Elevated brain levels of the essential metals manganese (Mn), copper, or iron induce motor disease. However, mechanisms of metal-induced motor disease are unclear and treatments are lacking. Elucidating the mechanisms of Mn-induced motor disease is particularly important because occupational and environmental Mn overexposure is a global public health problem. To address this, here we combined unbiased transcriptomics and metabolomics with functional studies in a mouse model of human environmental Mn exposure. Transcriptomics unexpectedly revealed that Mn exposure up-regulated expression of metabolic pathways in the brain and liver. Notably, genes in the kynurenine pathway of tryptophan metabolism, which produces neuroactive metabolites that impact neurological function, were up-regulated by Mn. Subsequent unbiased metabolomics revealed that Mn treatment altered kynurenine pathway metabolites in the brain and liver.
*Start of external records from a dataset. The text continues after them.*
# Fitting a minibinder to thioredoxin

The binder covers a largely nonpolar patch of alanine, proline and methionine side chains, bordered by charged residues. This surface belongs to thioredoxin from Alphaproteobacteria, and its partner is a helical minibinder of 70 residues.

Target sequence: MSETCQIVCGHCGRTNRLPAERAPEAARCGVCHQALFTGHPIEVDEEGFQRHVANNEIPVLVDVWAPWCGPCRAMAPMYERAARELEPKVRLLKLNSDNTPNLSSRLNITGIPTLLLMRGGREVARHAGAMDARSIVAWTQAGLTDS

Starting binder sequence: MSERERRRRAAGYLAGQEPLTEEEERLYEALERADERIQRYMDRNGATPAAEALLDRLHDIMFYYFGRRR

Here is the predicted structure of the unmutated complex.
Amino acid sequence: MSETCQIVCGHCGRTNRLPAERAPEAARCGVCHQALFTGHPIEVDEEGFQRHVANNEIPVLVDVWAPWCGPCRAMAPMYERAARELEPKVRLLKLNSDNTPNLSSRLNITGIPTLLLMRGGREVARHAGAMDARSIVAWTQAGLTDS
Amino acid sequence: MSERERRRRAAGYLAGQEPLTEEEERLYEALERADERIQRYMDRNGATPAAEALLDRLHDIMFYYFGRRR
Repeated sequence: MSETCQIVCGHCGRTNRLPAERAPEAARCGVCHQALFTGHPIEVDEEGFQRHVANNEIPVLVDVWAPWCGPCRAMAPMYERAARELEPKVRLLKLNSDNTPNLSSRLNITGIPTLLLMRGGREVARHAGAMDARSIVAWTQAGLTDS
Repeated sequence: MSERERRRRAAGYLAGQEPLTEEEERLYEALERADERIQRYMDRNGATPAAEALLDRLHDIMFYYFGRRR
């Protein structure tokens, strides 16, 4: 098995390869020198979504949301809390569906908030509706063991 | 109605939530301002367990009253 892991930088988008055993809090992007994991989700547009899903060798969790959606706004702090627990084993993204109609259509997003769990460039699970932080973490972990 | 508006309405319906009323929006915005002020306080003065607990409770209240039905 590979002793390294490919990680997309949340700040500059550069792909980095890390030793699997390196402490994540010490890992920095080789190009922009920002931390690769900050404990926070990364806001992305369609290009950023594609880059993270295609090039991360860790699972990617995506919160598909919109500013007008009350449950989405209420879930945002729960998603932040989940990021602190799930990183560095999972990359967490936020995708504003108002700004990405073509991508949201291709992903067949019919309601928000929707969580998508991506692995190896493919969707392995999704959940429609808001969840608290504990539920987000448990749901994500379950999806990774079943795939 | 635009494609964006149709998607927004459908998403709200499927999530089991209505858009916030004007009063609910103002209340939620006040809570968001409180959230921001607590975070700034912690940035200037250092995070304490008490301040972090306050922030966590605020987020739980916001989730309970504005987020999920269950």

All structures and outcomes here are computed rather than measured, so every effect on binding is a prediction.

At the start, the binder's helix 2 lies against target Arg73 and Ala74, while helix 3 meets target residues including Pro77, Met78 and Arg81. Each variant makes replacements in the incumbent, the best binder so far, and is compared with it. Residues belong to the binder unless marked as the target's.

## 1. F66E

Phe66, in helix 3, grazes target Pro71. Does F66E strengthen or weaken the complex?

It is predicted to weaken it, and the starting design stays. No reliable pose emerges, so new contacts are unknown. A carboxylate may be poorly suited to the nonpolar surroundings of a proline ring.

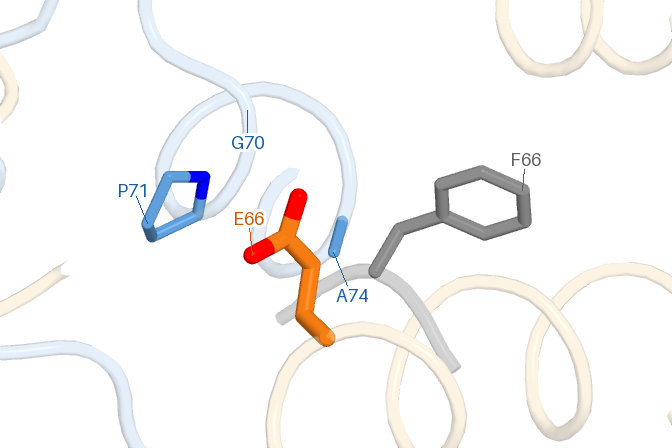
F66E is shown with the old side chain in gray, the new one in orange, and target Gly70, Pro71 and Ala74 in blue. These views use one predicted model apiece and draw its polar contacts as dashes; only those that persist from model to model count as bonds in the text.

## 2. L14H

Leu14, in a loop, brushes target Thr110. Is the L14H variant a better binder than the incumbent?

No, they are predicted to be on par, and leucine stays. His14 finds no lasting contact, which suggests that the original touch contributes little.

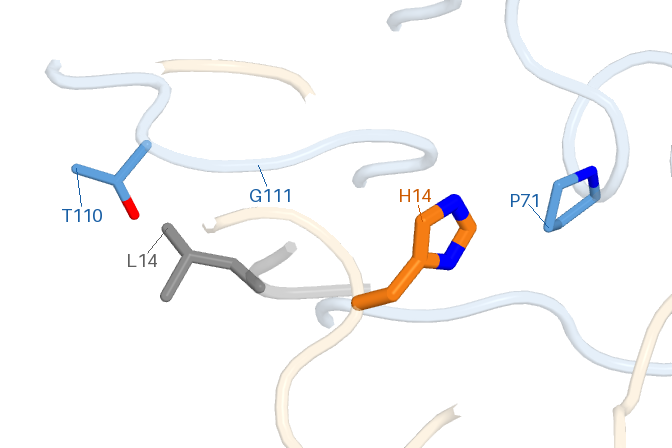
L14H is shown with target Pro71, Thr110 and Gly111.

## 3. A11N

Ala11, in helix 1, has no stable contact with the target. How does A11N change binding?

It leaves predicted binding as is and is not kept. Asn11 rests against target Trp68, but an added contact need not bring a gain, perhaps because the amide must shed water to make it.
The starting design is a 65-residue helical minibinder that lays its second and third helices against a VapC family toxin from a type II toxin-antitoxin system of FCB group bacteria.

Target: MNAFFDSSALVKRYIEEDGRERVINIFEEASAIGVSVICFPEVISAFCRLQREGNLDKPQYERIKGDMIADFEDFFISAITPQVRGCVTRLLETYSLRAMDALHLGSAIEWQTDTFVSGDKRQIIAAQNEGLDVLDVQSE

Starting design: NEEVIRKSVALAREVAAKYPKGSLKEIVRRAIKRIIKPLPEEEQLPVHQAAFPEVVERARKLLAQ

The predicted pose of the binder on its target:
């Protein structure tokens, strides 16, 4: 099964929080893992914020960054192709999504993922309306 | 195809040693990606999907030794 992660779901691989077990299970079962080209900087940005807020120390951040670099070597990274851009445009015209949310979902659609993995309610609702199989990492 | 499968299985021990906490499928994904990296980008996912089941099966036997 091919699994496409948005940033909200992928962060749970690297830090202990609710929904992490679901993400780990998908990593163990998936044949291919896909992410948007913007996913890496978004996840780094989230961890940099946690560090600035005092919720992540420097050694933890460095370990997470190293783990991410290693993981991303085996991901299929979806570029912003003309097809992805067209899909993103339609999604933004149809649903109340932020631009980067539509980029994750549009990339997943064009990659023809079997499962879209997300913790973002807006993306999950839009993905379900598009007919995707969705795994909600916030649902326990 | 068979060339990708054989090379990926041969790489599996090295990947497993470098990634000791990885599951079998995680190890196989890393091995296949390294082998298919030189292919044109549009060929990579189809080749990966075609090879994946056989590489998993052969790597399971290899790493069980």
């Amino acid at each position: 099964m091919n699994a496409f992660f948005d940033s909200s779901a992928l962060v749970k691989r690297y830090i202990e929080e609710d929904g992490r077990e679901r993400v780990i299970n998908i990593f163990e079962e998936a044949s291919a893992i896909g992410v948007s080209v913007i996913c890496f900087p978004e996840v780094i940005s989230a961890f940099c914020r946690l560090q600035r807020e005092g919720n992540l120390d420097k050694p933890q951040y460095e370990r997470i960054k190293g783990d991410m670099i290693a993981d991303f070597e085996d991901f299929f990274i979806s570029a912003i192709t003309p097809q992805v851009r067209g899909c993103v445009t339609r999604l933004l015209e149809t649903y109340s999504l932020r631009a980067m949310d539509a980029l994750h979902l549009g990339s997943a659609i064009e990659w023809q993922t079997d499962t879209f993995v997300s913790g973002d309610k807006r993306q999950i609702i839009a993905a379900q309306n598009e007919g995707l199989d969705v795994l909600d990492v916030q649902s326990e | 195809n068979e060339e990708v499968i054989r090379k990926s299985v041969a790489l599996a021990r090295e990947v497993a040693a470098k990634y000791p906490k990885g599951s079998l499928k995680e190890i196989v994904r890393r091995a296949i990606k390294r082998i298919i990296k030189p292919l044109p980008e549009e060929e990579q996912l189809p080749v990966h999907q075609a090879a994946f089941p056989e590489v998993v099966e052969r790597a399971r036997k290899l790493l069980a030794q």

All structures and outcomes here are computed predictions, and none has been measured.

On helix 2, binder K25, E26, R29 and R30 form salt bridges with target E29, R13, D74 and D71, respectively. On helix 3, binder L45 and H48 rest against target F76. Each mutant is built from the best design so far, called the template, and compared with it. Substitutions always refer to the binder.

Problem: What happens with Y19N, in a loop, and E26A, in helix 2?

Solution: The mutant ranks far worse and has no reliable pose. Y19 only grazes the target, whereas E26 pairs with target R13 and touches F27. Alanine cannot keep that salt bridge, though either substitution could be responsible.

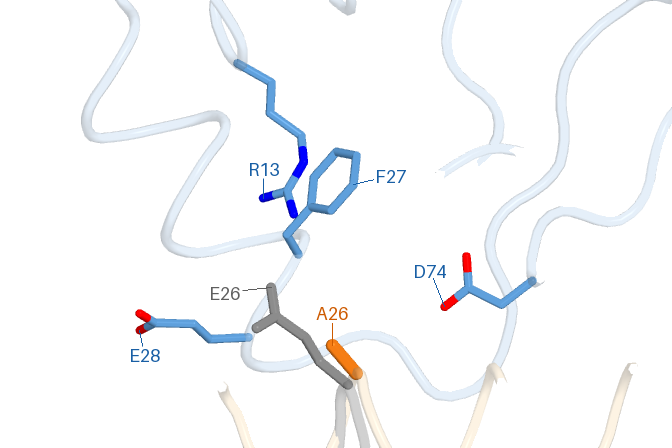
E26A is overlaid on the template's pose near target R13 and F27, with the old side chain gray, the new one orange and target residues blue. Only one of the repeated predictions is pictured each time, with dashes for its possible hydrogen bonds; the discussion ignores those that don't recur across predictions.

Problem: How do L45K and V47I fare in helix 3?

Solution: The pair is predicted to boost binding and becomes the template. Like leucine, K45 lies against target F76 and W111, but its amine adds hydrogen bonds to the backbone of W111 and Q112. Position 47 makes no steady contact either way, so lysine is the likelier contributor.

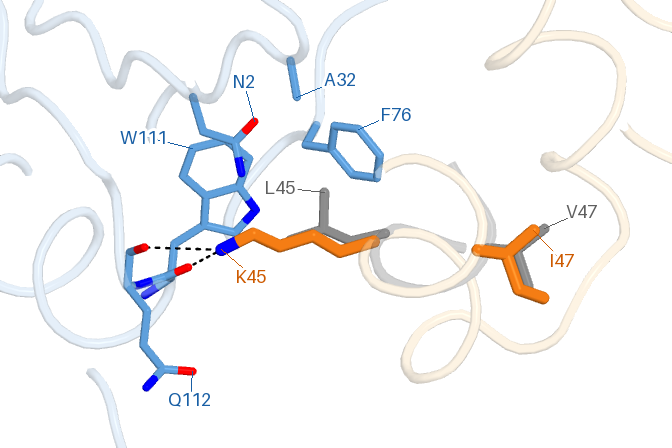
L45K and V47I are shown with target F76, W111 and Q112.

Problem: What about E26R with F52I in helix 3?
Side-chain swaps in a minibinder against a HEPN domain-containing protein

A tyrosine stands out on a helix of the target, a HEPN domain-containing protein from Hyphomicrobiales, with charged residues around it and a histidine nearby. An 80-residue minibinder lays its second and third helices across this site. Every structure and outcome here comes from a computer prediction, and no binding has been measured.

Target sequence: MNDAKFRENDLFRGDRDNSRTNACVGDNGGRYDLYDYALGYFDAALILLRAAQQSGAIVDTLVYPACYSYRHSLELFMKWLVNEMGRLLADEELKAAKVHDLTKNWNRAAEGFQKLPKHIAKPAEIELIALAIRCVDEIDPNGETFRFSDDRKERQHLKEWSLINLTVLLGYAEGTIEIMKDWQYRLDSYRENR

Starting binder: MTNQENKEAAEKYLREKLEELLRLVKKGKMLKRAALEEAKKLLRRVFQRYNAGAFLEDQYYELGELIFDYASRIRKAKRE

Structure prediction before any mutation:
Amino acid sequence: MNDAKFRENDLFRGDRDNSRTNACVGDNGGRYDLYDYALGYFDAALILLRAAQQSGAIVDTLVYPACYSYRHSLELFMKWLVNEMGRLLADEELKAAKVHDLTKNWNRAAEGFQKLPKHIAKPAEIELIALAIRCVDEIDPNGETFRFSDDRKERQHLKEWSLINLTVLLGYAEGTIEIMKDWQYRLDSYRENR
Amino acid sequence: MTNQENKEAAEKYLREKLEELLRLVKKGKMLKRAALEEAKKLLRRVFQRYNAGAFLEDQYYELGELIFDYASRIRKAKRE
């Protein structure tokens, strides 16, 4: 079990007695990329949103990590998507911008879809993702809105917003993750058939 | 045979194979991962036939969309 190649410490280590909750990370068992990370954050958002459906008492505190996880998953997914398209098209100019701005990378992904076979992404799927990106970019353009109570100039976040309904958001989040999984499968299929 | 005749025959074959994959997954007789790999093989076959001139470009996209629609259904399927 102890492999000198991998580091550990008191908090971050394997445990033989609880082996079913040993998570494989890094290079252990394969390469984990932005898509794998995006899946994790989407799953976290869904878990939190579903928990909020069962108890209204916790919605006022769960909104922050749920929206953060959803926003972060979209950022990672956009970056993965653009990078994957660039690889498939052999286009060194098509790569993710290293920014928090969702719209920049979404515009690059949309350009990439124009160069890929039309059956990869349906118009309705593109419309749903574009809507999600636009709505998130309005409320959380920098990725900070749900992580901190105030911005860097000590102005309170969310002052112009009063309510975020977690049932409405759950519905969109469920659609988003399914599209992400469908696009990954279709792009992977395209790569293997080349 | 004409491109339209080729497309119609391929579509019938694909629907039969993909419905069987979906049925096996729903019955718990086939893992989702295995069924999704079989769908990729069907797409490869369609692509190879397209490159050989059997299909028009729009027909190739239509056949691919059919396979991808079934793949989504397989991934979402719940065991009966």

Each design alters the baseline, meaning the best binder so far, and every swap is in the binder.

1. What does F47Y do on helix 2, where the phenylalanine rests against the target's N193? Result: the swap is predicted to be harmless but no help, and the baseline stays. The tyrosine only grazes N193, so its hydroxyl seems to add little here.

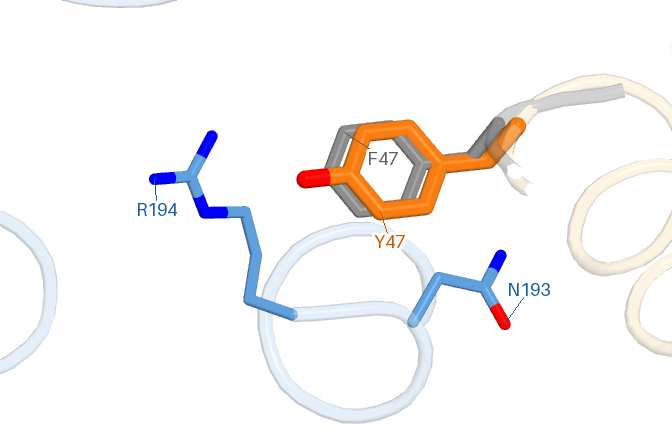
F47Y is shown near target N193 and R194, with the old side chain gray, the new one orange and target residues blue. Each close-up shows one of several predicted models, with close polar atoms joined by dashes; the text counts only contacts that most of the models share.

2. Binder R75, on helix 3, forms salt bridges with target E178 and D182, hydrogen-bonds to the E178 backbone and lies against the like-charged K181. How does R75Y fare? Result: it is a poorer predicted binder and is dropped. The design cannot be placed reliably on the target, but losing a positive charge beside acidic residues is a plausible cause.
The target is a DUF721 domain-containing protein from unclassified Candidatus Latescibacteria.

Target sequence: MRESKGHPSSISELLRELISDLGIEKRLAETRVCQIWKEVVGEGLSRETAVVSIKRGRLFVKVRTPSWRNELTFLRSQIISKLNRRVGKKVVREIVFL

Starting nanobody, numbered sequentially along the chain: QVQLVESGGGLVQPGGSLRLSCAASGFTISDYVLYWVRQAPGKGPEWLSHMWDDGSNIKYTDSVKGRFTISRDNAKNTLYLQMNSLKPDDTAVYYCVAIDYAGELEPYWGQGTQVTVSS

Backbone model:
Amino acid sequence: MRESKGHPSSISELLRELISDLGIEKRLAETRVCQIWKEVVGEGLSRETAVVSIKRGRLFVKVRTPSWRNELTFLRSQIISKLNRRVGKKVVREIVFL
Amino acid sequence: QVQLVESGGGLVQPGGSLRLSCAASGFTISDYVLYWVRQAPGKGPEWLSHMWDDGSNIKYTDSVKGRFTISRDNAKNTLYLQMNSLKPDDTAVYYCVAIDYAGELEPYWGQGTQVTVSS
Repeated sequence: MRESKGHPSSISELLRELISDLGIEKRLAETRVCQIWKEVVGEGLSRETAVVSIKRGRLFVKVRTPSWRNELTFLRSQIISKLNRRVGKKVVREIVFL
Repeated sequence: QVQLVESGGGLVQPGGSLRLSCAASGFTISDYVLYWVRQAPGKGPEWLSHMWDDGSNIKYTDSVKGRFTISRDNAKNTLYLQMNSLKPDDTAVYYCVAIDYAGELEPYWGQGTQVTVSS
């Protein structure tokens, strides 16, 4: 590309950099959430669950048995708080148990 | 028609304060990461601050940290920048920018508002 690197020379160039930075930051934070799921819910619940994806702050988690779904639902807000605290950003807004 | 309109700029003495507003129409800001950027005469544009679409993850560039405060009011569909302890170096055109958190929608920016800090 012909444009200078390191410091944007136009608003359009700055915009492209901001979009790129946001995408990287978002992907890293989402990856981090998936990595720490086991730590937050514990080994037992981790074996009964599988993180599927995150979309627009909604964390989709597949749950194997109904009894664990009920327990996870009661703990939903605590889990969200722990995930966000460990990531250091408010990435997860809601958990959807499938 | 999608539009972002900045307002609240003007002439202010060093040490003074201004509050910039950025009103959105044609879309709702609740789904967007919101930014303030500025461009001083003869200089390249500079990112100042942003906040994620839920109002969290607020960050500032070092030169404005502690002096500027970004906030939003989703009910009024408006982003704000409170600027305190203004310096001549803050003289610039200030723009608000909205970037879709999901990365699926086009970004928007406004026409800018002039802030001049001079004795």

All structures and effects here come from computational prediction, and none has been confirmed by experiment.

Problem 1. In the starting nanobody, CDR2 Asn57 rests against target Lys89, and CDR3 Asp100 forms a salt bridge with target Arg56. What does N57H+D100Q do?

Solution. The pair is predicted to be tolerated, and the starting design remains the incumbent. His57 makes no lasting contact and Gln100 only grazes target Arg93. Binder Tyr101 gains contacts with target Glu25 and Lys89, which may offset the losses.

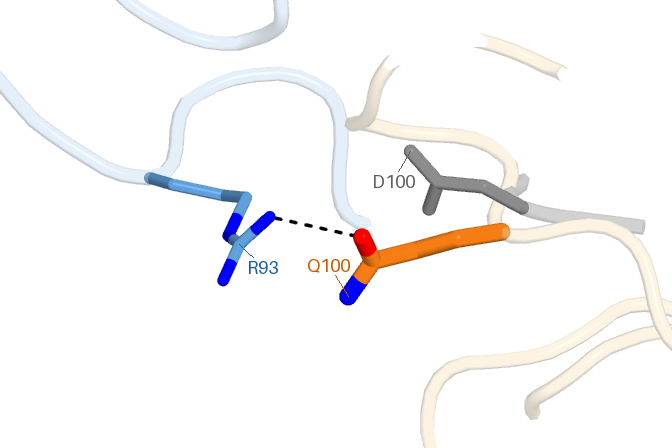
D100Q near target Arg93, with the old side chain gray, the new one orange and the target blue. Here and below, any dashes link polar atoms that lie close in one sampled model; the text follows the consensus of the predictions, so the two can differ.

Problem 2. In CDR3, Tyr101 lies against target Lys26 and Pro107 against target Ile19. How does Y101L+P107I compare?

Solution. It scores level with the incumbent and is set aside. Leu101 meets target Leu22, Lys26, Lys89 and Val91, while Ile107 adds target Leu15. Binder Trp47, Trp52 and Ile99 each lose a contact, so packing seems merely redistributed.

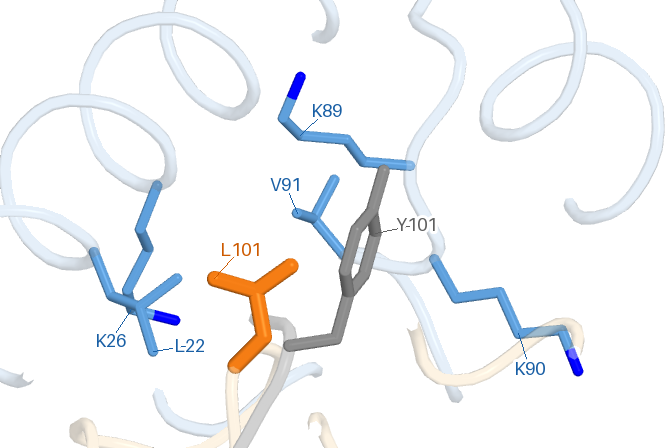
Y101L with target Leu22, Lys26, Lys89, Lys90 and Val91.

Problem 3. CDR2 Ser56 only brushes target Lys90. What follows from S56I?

Functional experiments then demonstrated that pharmacological inhibition of the first and rate-limiting step of the kynurenine pathway fully rescued Mn-induced motor deficits. Finally, elevated Mn directly activates hypoxia-inducible factor (HIF) transcription factors, and additional mechanistic assays identified a role for HIF1, but not HIF2, in regulating expression of hepatic kynurenine pathway genes under physiological or Mn exposure conditions, suggesting that Mn-induced HIF1 activation may contribute to the dysregulation of the kynurenine pathway in Mn toxicity. These findings (1) identify the upregulation of the kynurenine pathway by elevated Mn as a fundamental mechanism of Mn-induced motor deficits; (2) provide a pharmacological approach to treat Mn-induced motor disease; and (3) should broadly advance understanding of the general principles underlying neuromotor deficits caused by metal toxicity.